65 Dari senyawa penyusun serat kasar, hanya selulosa, lignin dan silika yang tidak dapat dicerna oleh unggas, sedangkan hemiselulosa masih dapat dihidrolisa oleh kondisi asam di dalam proventikulus dan ampela (Wahju, 1985). Selain itu enzim pankreas asteslase yang disekresikan pada duodenum mampu melisiskan serat terlarut (Adri, 1989). Ayam broiler merupakan salah satu ternak yang mengalami kesulitan untuk mencerna serat karena dalam pencernaannya tidak terdapat mikroba yang dapat membantu menguraikan lignin seperti pada pencernaan ruminansia. Oleh karena itu, banyak sebagian peternak ayam memberikan asupan probiotik untuk membantu pencernaannya. Winugroho et al. (1983) menjelaskan kandungan serat kasar yang tinggi akan menghambat gerak laju digesta di dalam saluran pencernaan. Oleh karena itu tingginya kecernaan serat pada P3 ini diiringi rendahnya kecernaan yang lain.
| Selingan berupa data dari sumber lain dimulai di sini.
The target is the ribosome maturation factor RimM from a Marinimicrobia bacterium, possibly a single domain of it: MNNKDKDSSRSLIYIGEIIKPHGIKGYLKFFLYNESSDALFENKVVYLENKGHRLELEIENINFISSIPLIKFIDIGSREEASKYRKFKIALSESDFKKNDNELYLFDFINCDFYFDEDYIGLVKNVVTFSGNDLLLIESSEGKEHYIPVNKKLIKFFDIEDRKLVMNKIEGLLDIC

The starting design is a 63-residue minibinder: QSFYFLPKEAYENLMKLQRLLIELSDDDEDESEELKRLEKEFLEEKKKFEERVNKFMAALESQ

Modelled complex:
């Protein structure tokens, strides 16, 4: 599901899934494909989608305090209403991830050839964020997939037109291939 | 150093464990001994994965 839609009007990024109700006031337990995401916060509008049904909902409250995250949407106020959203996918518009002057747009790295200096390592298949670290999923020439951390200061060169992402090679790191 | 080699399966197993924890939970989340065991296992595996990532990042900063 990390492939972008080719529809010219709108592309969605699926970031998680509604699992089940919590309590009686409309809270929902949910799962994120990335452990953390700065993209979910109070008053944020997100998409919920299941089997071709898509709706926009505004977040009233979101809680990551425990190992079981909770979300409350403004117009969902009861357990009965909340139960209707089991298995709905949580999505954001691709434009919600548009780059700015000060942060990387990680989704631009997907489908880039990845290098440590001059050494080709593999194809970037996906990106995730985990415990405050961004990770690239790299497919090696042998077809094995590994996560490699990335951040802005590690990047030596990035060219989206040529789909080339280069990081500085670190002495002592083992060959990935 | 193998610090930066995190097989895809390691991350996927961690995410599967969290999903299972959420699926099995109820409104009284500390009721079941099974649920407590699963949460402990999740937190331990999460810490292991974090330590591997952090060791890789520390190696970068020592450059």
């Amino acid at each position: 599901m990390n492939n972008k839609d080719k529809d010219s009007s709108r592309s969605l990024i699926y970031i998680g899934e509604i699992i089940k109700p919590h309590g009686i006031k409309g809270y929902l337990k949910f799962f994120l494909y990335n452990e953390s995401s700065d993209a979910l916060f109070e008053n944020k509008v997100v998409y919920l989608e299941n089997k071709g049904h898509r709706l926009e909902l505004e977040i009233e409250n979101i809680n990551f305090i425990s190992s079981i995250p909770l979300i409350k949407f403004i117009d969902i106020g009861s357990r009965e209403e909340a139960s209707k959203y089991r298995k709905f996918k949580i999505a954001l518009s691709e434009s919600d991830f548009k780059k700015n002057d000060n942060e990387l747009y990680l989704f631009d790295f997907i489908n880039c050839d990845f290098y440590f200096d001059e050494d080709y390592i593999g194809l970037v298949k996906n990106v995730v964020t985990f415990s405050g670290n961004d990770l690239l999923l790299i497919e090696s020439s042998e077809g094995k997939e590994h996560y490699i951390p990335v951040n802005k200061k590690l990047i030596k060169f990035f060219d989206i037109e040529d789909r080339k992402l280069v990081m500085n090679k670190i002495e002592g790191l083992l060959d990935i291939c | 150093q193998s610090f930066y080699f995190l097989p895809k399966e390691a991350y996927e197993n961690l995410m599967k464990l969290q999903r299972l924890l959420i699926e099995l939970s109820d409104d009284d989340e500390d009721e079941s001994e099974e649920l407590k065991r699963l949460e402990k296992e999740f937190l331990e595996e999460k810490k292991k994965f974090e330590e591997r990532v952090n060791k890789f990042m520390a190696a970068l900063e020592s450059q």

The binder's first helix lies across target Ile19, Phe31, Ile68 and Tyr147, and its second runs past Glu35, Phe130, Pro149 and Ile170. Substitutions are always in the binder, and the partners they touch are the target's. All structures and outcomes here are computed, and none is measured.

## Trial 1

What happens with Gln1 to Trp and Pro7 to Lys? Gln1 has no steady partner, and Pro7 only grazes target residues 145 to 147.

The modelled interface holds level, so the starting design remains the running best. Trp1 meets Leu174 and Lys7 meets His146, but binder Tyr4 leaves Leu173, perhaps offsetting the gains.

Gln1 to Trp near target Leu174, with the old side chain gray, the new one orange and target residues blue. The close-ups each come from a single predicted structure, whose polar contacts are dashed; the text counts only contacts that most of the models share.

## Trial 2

Pemberian pakan pada ternak perlu mempertimbangkan komposisi nutrisi penyusun energi yang terimpan pada ransum, dan pengaruh terhadap perbandingan nutrien lainnya sehingga pakan dalam ransum lebih efektif dan efisien. Penyusunan kadar nutrisi pakan dalam ransum harus disusun berdasarkan sistem dan sifat-sifat fisiologi pencernaan ayam. Semua mahluk di bumi ini mempunyai kadar kemampuannya masing-masing sebagaimana yang tercantum dalam Al-Quran Surat surat Al-Furqaan ayat 2: Artinya: Dan Dia telah menciptakan segala sesuatu, dan Dia menetapkan ukuran-ukurannya dengan serapi-rapinya (Q.S. Al-Furqaan: 2)

66 Setiap makhluk hidup yang diciptakan Allah dimuka bumi ini mempunyai ukuran dan fungsi yang sesuai dengan makhluk tersebut (Al-Jazairi, 2009). Allah menganugerahi semua mahluknyasesuai ukuran dan kadar kemampuannya, sehingga dengan demikian setiap makhluk yang ada di bumi ini mempertahankan jenis dan kelangsungan hidupnya. Maha Suci Allah yang yang menciptakan dan menyempurnakan penciptaan-nya dan menentukan kadar masing-masing dan memberi petunjuk bagi hamba-nya. Seperti yang dijelaskan sebelumnya bahwa untuk pembuatan pakan ayam broiler periode grower yang baik adalah dengan mempertimbangkan kadar persentase masing-masing nutrisi dan pengaruhnya terhadap nutrisi yang lain. Dalam penelitian ini P1 menunjukkan kecernaan yang seimbang atas semua bahan yang terkandung dalam ransum.